Sometimes it feels like I’m falling. I won’t stop.
So I just let myself fall. I fell completely. I tried to tell myself that just because I was falling…it didn’t mean I failed. I knew I could get back up, and as soon as the fall was over that’s what I did.
It always starts with a song. At least, that’s how it has always been for me. Any sort of serious internal (and dare I say…eternal?), personal, spiritual change always begins inside of me with a song that comes into my life. Whether it is a song I am writing, a song I hear for the first time, or an old song that suddenly takes on new meaning for me…it always begins in music. Thus, this post. The song below is responsible for these words. Thank you to The Civil Wars for sharing this with the world.
I thought that falling in love with myself might fix things, but thankfully I realized that isn’t true before I ever made the mistake of falling in love with myself. The problem with falling for yourself is that eventually you will have to get over yourself. I couldn’t handle falling out of love with me after having to force myself to fall out of love with…another person.
I didn’t know love could hurt so bad. I didn’t know that love could be such a horrible thing. It can be terribly wonderful. It can be toxic and delicious all at the same time. I understand why some people choose to spend their lives alone, and now wonder why some people are so distracted with their blessings while they complain about being alone.
When forced to be alone, and when given no choice in the matter, I realized that I would rather be alone and feel unloved than be in any kind of relationship with someone (friend, family, lover, etc) and feel…unloved. Or rather…I already knew but finally found the courage to believe it.
So, I choose to be alone for now. My real friends will understand why I choose to be alone. The ones that love me will still love me. Those that deserve my company will understand why I need to keep company with myself and only myself for a while.
I’m saying my good-byes this week, in a manner of speaking. I have work in another state and plan to visit as many family members, friends, loved ones, and possibly even enemies as I can before I go off to start this crazy writing adventure I have scheduled.
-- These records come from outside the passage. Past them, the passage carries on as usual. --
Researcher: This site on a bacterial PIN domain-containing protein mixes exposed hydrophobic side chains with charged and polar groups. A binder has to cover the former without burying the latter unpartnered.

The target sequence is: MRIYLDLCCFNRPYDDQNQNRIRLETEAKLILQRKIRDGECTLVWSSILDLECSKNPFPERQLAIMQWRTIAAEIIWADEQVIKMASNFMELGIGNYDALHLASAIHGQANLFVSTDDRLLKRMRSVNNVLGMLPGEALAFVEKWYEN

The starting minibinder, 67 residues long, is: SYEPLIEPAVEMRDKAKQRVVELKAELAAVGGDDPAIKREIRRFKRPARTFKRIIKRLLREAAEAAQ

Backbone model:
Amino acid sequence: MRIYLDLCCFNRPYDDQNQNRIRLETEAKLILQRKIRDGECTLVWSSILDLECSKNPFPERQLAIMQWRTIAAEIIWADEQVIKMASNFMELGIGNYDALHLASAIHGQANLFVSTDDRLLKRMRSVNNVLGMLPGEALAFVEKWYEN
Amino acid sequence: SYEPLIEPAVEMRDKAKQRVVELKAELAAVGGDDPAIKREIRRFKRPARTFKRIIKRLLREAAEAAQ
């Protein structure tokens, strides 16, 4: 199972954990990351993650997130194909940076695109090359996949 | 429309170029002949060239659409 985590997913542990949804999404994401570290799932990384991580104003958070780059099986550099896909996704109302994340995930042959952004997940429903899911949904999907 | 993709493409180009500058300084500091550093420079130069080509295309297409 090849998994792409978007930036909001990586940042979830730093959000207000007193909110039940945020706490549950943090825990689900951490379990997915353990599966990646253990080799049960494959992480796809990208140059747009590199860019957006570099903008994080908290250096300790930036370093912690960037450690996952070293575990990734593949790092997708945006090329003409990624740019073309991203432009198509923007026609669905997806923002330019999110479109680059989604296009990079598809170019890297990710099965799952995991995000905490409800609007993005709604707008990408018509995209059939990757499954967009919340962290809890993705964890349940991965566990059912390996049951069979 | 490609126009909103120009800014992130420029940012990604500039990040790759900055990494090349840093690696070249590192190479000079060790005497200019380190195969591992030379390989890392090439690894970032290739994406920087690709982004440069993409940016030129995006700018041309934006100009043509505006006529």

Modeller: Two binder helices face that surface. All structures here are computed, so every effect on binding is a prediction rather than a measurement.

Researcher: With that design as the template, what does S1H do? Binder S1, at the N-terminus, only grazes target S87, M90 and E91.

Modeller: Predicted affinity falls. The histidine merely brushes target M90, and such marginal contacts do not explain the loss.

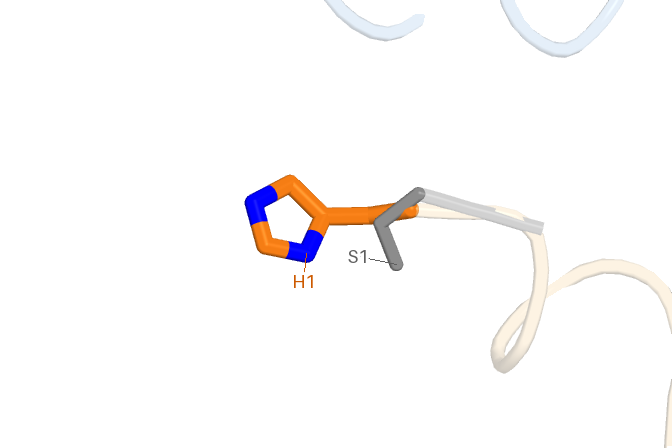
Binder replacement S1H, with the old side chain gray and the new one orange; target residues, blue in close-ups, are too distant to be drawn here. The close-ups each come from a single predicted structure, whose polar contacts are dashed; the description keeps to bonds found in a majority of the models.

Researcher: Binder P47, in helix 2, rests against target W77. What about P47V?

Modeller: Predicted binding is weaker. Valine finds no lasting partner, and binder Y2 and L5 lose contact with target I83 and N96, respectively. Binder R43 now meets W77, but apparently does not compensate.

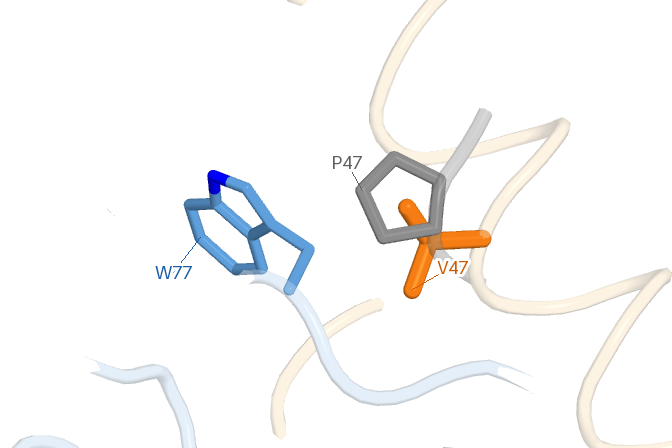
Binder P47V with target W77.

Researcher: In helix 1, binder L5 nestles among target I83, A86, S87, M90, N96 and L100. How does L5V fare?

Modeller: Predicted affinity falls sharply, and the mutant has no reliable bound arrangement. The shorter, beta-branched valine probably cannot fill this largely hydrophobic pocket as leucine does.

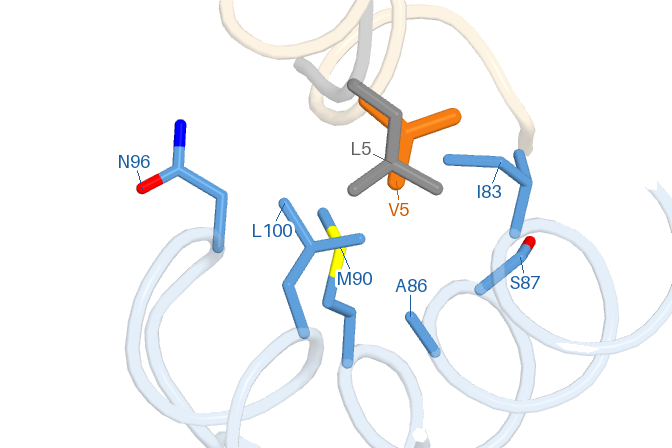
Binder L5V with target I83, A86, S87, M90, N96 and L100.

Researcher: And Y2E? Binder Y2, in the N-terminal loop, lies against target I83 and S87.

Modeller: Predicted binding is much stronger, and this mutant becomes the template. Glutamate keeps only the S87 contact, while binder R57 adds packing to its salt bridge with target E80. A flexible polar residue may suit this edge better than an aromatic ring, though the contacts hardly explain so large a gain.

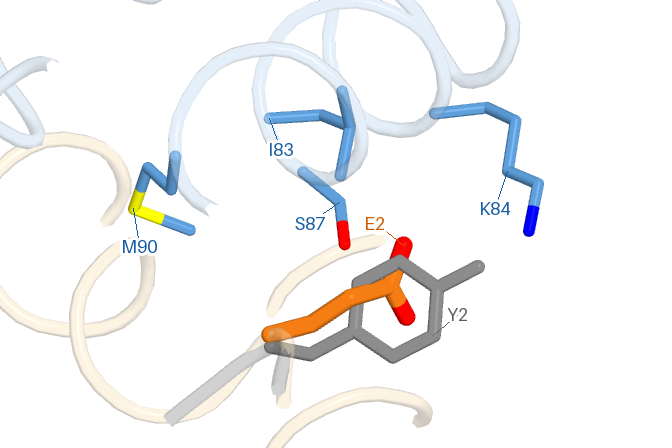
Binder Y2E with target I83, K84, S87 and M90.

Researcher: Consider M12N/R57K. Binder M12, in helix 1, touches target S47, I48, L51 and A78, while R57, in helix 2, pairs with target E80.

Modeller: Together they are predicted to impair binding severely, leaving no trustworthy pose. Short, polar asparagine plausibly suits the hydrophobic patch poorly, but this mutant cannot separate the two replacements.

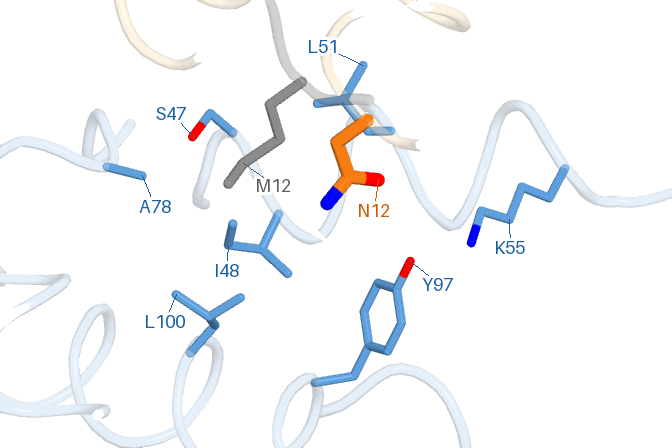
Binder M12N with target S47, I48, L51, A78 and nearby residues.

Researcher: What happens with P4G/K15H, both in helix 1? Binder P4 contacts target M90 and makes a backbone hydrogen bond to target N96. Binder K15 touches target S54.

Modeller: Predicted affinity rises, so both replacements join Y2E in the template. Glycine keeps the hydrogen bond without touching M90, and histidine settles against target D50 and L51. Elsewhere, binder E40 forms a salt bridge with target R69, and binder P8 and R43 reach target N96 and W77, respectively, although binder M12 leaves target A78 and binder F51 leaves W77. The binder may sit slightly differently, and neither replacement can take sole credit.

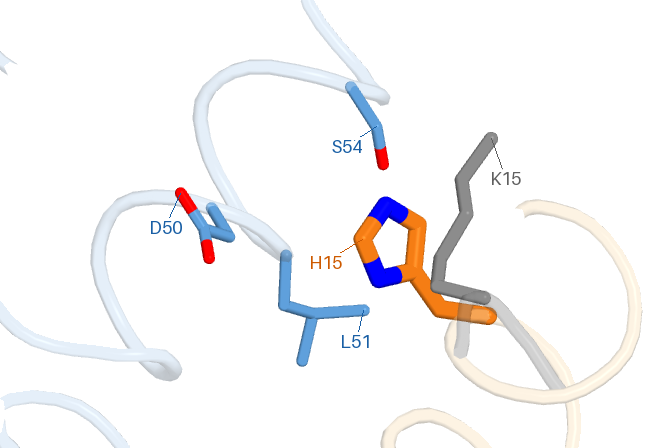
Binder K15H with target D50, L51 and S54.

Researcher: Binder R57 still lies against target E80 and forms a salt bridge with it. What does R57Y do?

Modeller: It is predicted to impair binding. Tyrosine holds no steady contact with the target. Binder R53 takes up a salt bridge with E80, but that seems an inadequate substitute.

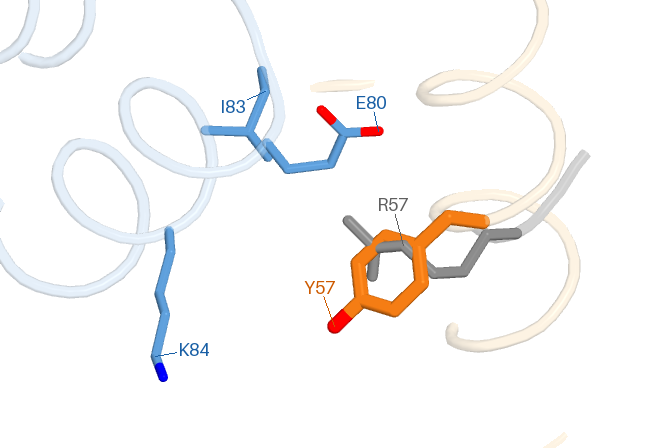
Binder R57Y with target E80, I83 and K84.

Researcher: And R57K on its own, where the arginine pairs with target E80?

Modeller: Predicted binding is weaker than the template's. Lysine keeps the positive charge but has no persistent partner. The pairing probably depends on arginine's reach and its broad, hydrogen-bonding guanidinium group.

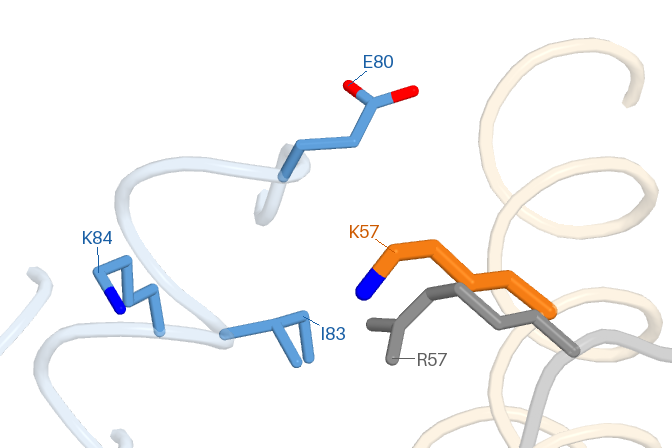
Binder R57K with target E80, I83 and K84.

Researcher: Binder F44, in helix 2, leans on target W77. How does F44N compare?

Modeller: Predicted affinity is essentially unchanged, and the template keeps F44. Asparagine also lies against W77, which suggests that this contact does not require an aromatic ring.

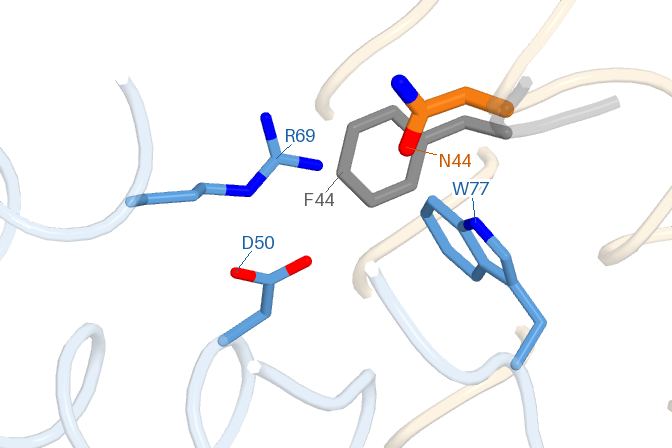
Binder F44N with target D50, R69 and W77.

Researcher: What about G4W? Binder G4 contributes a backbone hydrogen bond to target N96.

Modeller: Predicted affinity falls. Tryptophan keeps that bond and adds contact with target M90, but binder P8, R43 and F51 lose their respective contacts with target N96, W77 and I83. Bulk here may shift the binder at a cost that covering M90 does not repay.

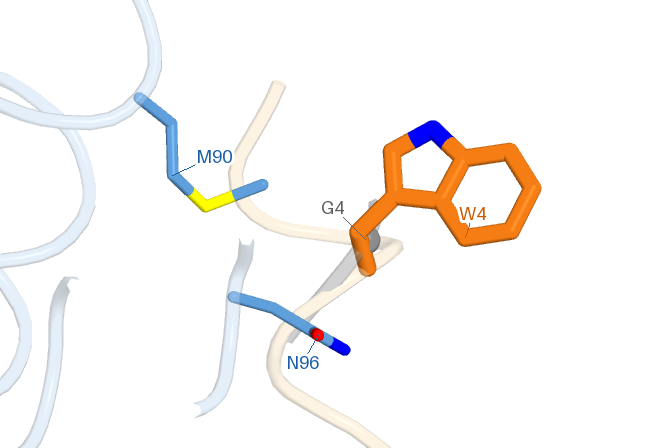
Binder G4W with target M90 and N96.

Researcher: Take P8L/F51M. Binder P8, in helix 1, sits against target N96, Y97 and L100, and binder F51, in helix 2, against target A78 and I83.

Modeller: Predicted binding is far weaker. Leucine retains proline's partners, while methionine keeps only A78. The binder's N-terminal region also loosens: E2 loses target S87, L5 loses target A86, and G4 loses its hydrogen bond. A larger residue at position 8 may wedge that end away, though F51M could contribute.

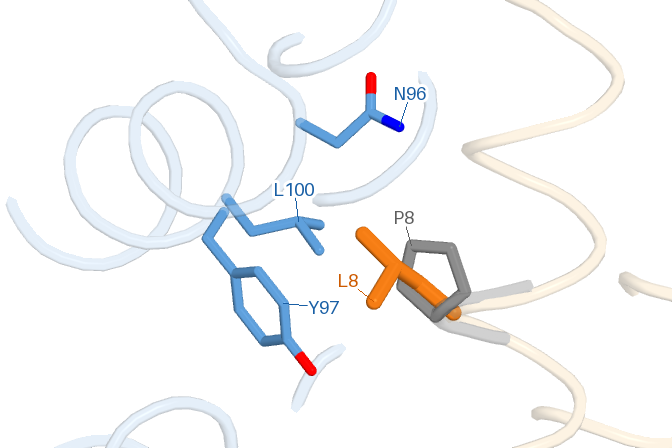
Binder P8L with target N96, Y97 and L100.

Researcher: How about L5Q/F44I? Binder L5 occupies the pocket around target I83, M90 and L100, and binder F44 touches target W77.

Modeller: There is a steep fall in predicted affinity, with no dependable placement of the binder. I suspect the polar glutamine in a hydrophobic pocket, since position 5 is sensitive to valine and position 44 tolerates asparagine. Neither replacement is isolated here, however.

Some of my good-byes will be more permanent than others, and some will be more permanent than I want them to be, and still others may end up being permanent when they aren’t intended to be…but the point is they are all good-byes. It will hurt. Just knowing that more pain is coming is hard to process, but at least I’m walking into it with my eyes open. At least I am prepared for the sting, and I am still moving forward…unafraid, or at the very least faking the appearance of unafraid enough to fool myself.